Journal of Geometry and Physics ( IF 1.6 ) Pub Date : 2021-05-21 , DOI: 10.1016/j.geomphys.2021.104290 Jaume Llibre , Tareq Saeed , Euaggelos E. Zotos
In this paper we study analytically the existence of two families of periodic orbits using the averaging theory of second order, and the finite and infinite equilibria of a generalized Hénon-Heiles Hamiltonian system which includes the classical Hénon-Heiles Hamiltonian.

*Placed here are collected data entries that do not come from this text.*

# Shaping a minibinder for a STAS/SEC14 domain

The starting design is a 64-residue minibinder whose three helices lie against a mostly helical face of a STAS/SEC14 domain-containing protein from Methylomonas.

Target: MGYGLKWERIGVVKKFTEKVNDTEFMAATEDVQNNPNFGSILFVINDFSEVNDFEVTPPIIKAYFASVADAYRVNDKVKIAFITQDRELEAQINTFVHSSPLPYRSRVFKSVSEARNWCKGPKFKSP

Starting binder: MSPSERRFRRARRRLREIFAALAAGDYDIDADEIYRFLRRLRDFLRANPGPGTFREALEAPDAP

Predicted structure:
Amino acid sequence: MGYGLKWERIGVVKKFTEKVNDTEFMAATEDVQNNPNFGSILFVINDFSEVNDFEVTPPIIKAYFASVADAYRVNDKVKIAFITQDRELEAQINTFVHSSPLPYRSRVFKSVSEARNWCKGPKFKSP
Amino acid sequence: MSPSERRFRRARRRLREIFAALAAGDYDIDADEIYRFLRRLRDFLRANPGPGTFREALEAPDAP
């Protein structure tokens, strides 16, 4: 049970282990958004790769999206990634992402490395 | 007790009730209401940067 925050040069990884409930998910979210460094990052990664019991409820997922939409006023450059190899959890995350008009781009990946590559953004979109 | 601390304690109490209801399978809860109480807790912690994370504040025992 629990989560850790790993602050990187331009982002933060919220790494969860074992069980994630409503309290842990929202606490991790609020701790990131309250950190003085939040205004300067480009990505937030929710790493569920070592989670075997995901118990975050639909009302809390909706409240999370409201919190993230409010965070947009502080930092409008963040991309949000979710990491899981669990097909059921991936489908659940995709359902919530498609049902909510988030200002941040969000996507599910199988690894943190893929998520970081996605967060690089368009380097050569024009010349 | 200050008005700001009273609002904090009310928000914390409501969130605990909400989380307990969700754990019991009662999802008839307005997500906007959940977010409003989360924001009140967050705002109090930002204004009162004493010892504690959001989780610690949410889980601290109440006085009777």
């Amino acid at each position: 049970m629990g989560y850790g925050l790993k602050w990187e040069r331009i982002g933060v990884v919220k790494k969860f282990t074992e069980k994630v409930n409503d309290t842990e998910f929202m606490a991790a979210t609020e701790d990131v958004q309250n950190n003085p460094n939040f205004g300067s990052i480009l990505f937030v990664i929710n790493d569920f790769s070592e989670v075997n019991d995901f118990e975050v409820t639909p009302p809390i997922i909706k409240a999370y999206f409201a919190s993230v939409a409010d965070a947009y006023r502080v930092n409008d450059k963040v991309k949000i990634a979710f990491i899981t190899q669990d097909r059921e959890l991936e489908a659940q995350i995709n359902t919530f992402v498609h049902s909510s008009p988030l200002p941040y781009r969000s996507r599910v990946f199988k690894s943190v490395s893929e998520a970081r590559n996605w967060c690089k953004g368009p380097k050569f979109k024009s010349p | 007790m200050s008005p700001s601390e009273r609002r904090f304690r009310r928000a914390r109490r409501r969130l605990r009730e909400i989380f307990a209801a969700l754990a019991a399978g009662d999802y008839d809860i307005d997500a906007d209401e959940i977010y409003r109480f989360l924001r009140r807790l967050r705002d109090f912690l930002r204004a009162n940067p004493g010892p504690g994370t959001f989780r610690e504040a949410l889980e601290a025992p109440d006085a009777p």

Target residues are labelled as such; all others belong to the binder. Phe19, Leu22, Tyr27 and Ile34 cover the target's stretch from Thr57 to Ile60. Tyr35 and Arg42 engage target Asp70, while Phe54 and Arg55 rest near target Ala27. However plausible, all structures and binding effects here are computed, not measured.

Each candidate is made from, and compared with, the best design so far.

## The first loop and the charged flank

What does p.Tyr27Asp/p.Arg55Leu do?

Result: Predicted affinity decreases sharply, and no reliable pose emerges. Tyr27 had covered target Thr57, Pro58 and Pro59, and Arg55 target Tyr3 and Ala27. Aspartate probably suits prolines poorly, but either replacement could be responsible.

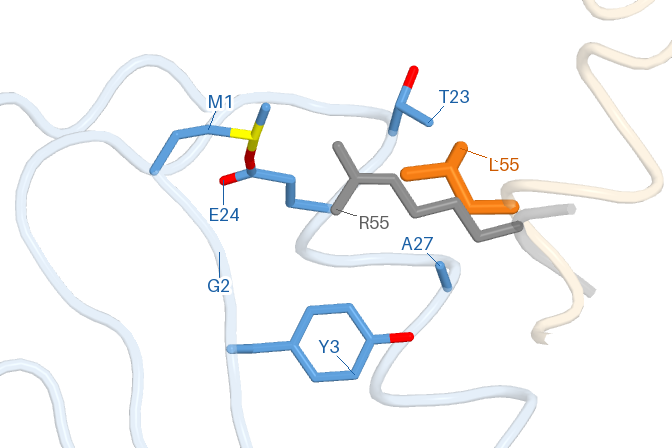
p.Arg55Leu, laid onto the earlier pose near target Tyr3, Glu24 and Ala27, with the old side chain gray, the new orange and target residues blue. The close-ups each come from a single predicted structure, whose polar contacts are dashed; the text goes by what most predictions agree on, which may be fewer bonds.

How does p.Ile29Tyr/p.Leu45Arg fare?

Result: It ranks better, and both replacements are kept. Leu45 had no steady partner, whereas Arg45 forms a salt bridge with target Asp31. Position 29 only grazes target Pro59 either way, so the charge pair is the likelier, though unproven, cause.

Moreover we show that this generalized Hénon-Heiles Hamiltonian system is not integrable in the sense of Liouville–Arnol'd, i.e. it has not a second first integral independent with the Hamiltonian. The techniques that we use for obtaining analytically the periodic orbits and the non Liouville-Arnol'd integrability, can be applied to Hamiltonian systems with an arbitrary number of degrees of freedom.
中文翻译:
七阶广义Hénon-Heiles哈密顿系统的周期轨道和平衡
在本文中,我们使用二阶平均理论以及包括经典Hénon-Heiles哈密顿量的广义Hénon-Heiles哈密顿量系统的有限和无限均衡,分析了两个周期轨道族的存在。此外,我们证明了这种广义的Hénon-Heiles哈密顿系统不是 在Liouville–Arnol'd的意义上是可集成的,即它没有第二个 独立于哈密顿量的第一个积分。我们用于解析获得周期轨道和非轨道轨道的技术 Liouville-Arnol的可积性可以应用于具有任意数量的自由度的哈密顿系统。